Problem details: Pictures must be left out. Retype exactly the lines from the one containing "Design 3 is" through the last line of the records below.
═══
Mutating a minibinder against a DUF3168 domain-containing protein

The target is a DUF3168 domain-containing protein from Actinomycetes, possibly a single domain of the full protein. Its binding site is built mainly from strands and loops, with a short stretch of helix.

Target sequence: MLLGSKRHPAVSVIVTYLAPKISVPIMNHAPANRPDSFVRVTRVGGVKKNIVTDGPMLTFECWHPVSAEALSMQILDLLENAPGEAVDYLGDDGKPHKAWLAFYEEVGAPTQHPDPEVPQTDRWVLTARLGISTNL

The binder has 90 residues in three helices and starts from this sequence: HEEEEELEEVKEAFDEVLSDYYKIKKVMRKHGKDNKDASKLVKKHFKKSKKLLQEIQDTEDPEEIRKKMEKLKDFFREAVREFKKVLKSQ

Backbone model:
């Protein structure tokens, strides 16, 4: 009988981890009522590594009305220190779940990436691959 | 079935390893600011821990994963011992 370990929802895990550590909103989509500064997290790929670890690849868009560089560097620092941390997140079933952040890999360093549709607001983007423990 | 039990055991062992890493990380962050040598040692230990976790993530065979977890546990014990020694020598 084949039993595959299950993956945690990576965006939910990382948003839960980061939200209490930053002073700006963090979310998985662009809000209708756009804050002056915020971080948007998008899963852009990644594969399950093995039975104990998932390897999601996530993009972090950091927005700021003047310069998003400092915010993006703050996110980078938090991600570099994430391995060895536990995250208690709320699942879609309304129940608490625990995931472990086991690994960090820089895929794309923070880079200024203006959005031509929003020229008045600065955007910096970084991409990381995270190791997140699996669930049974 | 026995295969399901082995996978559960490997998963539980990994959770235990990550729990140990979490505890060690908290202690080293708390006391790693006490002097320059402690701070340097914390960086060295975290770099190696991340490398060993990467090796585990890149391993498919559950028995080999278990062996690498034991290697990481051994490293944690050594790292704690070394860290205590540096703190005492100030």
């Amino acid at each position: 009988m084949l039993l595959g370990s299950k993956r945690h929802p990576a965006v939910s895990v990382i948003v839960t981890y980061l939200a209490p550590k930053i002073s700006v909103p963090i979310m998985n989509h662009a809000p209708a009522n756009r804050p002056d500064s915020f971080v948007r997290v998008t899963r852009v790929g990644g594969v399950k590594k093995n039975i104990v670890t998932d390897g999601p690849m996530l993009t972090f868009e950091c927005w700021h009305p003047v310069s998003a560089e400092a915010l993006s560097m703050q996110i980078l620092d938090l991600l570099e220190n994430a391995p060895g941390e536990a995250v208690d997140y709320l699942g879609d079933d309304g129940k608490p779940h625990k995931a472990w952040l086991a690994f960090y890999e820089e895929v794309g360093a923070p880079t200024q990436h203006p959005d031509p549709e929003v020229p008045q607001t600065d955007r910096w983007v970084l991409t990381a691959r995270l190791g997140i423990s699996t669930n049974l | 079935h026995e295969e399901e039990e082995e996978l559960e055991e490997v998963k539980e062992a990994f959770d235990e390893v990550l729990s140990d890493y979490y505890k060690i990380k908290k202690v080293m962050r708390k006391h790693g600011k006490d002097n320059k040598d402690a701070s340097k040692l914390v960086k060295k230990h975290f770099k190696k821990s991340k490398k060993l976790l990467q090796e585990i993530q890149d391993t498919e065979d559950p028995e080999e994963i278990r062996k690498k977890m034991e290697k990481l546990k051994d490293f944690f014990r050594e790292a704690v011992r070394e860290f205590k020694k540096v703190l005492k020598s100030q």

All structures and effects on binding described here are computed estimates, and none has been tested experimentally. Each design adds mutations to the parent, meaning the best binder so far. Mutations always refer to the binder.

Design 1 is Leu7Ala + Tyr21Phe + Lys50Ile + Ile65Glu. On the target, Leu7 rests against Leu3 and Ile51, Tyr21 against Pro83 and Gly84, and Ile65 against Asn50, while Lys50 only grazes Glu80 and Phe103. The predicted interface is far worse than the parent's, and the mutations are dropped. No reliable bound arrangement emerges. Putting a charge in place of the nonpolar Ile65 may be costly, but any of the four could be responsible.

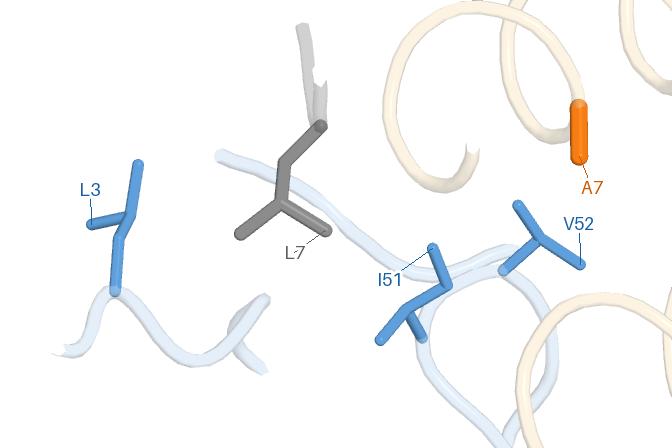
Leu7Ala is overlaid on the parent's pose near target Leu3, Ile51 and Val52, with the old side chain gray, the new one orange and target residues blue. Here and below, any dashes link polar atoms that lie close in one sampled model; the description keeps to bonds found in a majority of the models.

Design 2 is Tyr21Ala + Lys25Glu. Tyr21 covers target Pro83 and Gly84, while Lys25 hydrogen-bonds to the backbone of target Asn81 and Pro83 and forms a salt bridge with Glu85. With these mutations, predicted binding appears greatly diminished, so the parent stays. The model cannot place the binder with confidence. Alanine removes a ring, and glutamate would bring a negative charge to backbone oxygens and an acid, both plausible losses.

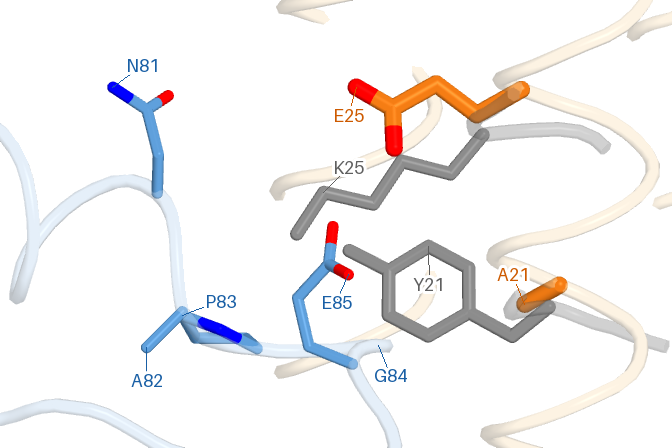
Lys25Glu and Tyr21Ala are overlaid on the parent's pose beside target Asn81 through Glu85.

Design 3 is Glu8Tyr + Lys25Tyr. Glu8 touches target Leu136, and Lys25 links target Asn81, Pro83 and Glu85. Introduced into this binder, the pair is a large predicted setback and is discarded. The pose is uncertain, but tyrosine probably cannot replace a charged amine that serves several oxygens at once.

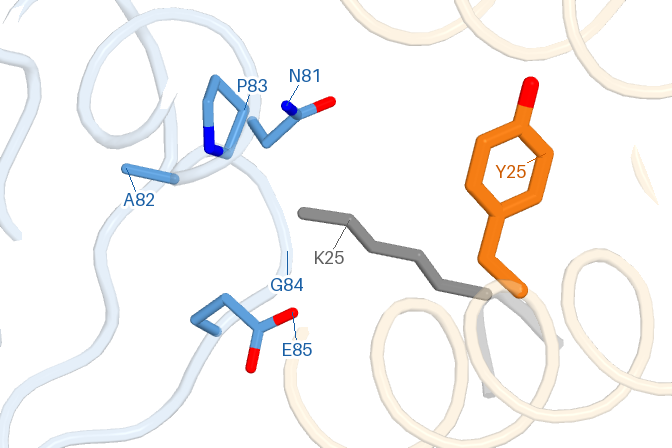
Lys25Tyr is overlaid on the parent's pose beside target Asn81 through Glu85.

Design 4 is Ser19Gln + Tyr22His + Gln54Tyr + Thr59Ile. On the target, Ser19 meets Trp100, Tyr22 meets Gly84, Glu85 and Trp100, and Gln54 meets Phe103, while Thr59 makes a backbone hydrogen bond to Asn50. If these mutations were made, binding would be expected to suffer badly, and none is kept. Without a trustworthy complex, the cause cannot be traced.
═══
Exercise response:
Design 3 is Glu8Tyr + Lys25Tyr. Glu8 touches target Leu136, and Lys25 links target Asn81, Pro83 and Glu85. Introduced into this binder, the pair is a large predicted setback and is discarded. The pose is uncertain, but tyrosine probably cannot replace a charged amine that serves several oxygens at once.

Lys25Tyr is overlaid on the parent's pose beside target Asn81 through Glu85.

Design 4 is Ser19Gln + Tyr22His + Gln54Tyr + Thr59Ile. On the target, Ser19 meets Trp100, Tyr22 meets Gly84, Glu85 and Trp100, and Gln54 meets Phe103, while Thr59 makes a backbone hydrogen bond to Asn50. If these mutations were made, binding would be expected to suffer badly, and none is kept. Without a trustworthy complex, the cause cannot be traced.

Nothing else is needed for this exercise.